- _MATERIAL FOR THE TASK_:
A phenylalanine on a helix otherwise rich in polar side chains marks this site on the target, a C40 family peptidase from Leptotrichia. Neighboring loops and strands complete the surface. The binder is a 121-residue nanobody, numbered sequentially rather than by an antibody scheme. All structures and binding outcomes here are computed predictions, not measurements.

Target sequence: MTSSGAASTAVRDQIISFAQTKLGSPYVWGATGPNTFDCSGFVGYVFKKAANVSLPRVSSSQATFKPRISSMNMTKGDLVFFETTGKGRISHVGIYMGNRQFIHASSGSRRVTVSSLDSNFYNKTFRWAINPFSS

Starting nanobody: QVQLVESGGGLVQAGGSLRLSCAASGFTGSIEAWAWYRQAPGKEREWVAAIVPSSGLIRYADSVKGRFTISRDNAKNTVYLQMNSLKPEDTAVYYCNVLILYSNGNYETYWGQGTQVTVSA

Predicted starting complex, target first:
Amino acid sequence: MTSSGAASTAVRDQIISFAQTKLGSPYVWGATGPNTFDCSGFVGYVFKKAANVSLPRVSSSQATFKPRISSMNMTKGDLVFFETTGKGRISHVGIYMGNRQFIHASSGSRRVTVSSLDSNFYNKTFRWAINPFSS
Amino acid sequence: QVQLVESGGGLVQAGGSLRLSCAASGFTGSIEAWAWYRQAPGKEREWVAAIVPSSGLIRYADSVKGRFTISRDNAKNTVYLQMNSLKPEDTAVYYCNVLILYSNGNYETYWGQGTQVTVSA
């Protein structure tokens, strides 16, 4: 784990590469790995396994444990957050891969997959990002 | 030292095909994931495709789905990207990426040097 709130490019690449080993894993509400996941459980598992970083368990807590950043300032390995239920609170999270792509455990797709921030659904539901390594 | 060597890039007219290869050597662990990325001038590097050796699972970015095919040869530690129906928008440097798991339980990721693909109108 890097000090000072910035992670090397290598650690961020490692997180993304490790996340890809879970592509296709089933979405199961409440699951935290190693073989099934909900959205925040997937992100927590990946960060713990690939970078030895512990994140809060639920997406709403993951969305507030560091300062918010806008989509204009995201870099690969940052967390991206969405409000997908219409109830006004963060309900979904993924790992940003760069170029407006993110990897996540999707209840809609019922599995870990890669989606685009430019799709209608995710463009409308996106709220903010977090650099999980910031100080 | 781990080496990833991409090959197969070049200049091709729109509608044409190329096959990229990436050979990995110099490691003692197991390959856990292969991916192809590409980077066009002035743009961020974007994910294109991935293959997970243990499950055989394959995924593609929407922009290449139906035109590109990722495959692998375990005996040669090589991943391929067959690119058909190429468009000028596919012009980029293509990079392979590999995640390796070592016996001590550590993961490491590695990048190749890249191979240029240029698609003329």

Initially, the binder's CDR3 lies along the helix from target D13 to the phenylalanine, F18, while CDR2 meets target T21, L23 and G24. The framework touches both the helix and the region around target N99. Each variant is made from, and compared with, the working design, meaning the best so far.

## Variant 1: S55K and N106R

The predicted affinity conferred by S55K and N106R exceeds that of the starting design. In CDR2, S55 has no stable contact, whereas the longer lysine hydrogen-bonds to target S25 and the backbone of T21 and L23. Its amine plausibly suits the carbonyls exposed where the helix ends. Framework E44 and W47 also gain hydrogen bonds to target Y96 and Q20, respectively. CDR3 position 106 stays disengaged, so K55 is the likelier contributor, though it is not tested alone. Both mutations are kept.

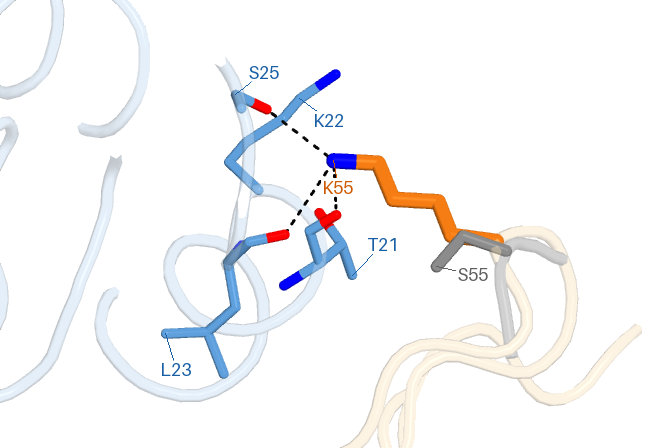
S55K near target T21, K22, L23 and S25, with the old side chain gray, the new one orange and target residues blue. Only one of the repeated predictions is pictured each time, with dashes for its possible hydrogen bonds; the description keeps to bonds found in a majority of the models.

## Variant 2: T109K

- _EXERCISE_: Using the data above, reproduce exactly the lines from the line that contains "## Variant 1: S55K and N106R" through the line that contains "The predicted affinity", including both.

- _TASK OUTPUT_:
## Variant 1: S55K and N106R

The predicted affinity conferred by S55K and N106R exceeds that of the starting design. In CDR2, S55 has no stable contact, whereas the longer lysine hydrogen-bonds to target S25 and the backbone of T21 and L23. Its amine plausibly suits the carbonyls exposed where the helix ends. Framework E44 and W47 also gain hydrogen bonds to target Y96 and Q20, respectively. CDR3 position 106 stays disengaged, so K55 is the likelier contributor, though it is not tested alone. Both mutations are kept.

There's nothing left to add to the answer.